We’ve only one photo-toon of Rick Santorum from our archives. This is from our July 7, 2006 issue when Rick ‘the Dick’, enabler extraordinaire of the Bush Administration’s military adventurism in the Middle East and ace sleuth, came forward and said that the WMD’s were found in Iraq. Rick was voted out of office the following November.

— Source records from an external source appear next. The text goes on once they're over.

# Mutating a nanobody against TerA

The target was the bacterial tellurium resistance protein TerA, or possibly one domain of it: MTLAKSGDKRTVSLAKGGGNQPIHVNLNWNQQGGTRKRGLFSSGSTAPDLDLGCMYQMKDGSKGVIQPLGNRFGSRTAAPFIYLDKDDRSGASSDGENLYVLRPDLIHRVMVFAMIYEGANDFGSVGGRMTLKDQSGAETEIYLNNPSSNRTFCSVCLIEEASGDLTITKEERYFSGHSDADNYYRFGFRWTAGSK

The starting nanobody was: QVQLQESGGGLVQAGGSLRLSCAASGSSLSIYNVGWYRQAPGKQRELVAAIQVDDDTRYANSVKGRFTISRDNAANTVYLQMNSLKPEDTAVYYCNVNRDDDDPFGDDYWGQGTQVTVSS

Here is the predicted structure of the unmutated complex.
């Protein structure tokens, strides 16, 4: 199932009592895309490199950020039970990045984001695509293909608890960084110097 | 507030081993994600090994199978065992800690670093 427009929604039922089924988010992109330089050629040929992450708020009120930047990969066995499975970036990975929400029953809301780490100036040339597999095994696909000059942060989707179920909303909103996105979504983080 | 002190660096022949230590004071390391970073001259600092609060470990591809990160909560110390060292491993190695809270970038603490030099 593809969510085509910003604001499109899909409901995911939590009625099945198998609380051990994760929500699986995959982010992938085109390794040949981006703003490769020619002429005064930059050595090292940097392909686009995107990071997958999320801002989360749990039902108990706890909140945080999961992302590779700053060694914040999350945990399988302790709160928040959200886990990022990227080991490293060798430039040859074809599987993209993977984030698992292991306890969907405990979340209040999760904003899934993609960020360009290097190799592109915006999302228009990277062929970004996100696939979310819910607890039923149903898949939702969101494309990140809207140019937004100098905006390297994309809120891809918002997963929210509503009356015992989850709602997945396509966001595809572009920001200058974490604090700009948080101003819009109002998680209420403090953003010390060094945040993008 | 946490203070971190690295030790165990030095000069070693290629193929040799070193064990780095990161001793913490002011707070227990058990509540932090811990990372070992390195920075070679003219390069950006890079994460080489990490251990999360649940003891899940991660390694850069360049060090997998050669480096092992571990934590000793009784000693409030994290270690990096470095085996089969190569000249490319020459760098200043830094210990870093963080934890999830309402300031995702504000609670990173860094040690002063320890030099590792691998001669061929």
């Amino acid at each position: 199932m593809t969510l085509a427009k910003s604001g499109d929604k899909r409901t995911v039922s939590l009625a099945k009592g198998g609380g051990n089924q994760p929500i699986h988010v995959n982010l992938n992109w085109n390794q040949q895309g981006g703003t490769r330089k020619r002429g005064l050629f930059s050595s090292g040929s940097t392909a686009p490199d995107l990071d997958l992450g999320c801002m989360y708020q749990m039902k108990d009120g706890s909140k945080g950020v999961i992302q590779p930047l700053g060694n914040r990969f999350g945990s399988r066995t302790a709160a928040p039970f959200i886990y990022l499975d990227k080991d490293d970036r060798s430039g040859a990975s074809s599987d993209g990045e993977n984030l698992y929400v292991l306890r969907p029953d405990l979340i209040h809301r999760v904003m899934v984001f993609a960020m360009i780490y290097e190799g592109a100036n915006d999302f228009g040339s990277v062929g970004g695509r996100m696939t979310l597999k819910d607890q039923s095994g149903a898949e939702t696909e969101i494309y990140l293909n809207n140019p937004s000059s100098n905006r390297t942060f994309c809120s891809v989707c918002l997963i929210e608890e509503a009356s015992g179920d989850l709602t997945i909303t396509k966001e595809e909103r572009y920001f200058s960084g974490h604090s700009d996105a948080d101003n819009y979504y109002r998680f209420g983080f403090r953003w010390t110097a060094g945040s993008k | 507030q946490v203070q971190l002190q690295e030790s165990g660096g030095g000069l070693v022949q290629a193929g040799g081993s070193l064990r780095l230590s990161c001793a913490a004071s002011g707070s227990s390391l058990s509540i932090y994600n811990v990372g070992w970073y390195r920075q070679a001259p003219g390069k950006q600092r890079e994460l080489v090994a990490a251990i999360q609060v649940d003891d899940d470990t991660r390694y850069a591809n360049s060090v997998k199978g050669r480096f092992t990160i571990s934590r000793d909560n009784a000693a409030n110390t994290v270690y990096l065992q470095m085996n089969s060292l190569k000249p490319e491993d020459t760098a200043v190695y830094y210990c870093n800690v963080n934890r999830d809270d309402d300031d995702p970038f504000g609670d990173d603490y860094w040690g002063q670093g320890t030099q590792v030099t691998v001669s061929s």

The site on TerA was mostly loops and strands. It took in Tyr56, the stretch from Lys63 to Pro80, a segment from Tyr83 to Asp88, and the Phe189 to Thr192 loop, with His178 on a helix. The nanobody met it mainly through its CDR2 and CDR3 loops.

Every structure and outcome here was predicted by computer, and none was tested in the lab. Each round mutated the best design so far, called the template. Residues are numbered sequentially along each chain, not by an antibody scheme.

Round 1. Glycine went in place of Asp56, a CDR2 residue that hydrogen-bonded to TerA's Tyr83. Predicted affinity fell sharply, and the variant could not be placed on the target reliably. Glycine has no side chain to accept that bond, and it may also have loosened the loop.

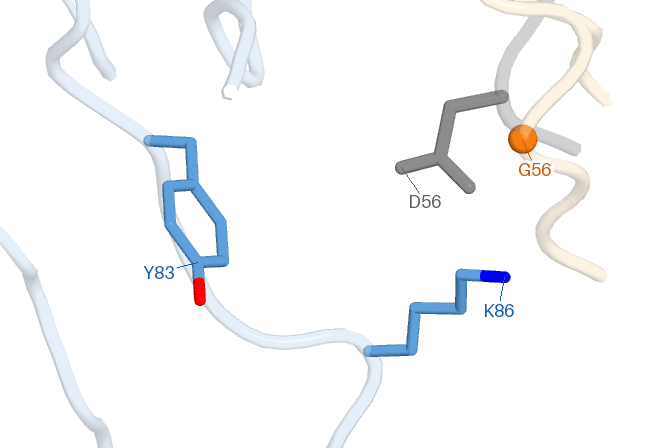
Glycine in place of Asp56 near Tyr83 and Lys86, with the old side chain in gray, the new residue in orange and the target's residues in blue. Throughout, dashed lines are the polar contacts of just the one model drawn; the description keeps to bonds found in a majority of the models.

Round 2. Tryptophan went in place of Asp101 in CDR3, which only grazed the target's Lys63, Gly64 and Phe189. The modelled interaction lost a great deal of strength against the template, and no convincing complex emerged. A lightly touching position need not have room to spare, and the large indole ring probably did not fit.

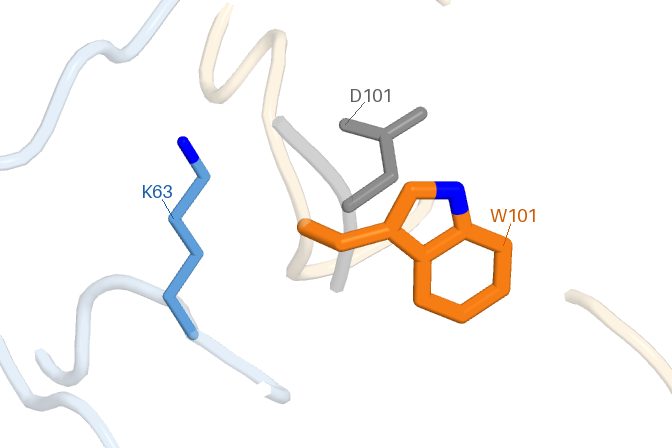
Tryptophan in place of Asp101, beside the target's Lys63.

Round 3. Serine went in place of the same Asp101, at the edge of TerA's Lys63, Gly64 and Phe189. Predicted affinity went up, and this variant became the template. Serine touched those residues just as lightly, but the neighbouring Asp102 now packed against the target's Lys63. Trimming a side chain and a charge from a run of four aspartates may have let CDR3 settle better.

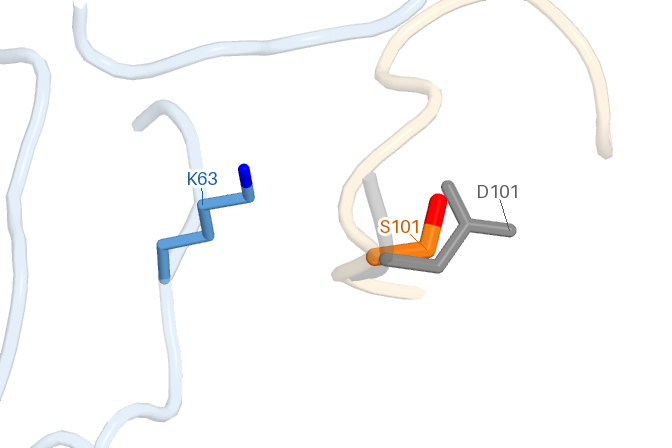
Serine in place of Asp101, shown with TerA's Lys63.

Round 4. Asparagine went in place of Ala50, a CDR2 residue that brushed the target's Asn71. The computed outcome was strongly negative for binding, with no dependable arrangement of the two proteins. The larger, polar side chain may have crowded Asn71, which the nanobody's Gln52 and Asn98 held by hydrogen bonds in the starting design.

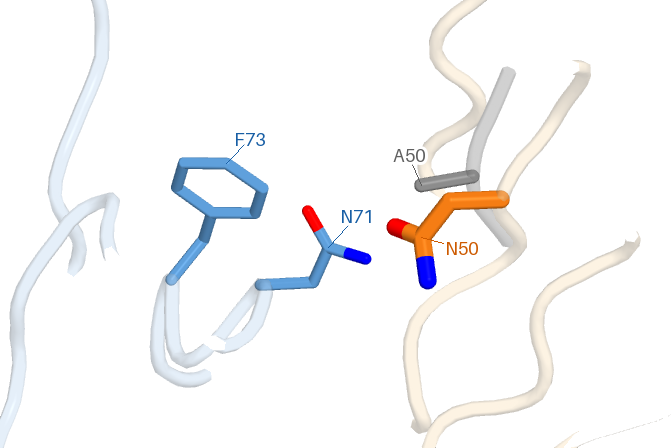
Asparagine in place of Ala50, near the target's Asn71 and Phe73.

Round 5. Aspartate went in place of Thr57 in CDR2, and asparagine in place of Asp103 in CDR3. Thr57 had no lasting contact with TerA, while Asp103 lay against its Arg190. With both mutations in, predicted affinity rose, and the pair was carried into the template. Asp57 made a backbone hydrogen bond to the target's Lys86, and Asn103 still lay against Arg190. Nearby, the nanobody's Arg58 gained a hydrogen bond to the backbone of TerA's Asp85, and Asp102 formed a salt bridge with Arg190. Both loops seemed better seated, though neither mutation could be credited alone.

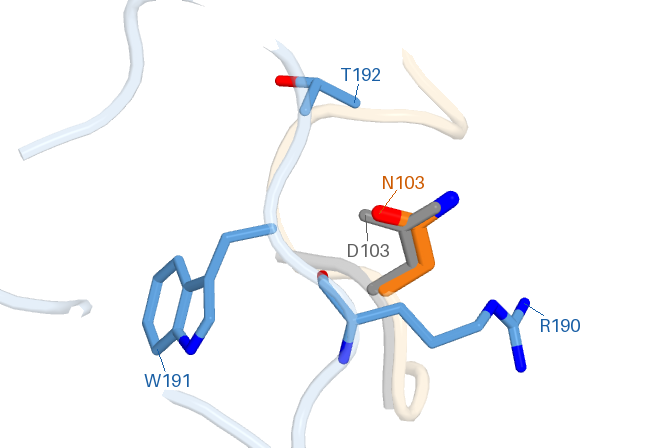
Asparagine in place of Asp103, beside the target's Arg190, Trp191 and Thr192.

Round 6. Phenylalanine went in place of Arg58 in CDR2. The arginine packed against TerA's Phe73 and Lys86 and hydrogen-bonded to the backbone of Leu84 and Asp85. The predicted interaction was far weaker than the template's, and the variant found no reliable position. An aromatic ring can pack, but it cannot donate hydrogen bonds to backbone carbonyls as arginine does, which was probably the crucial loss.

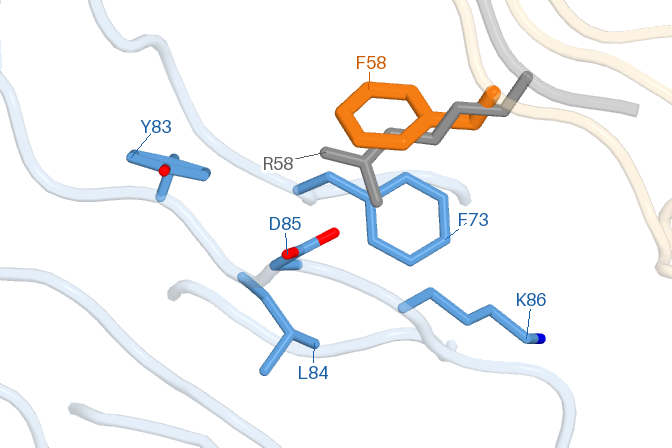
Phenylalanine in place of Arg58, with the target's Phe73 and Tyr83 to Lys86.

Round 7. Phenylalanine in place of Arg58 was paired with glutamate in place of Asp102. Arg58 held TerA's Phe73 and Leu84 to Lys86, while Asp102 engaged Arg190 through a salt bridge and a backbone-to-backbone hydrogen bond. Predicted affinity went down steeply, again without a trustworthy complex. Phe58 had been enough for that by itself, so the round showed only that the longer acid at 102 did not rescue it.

Pennsylvania Senator and super sleuth Rick Santorum recently claimed that the WMDs in Iraq were found, despite intelligence officials, military officials and even the Bush administration confirming that the pre-1991 chemicals weren't the WMDs the administration cited in its argument for war and, as former weapons inspector David Kay stated, were about as harmful as household pesticides.

 

Prospector Paul Reckons Thar’s Gold in Them Thar Cornfields

It’s looks like there might be a new front runner in the GOP Con-a-thon 2012 Presidential race; that eternal contrarian, Ron Paul. Really? Ron Paul? The guy who’s been running since 2007 and no one takes seriously? Well, that crusty ol’ codger is leading in some polls with the Iowa caucuses only a week away. Paul has plodded along in the back of the Republican field mostly because of his libertarian views; he’s too conservative for liberals and he’s too liberal for conservatives. However, he has many staunch fans who like his cantankerous demeanor and his all-over-the-map views on issues ranging from his non-interventionist foreign policy to his vehement anti-abortion stance to his pro-prostitution views. We here at the Bucket see him as that ol’ prospector sidekick from the westerns. He’s good for comic relief and pushing discussions and issues forward, but should he really be leading the posse. Con sarn it, we’re agin’ it!

GOP candidate and crusty, contrarian curmudgeon, Ron Paul, reckons he'll rustle up some votes and vittles in ol' I-O-WAY.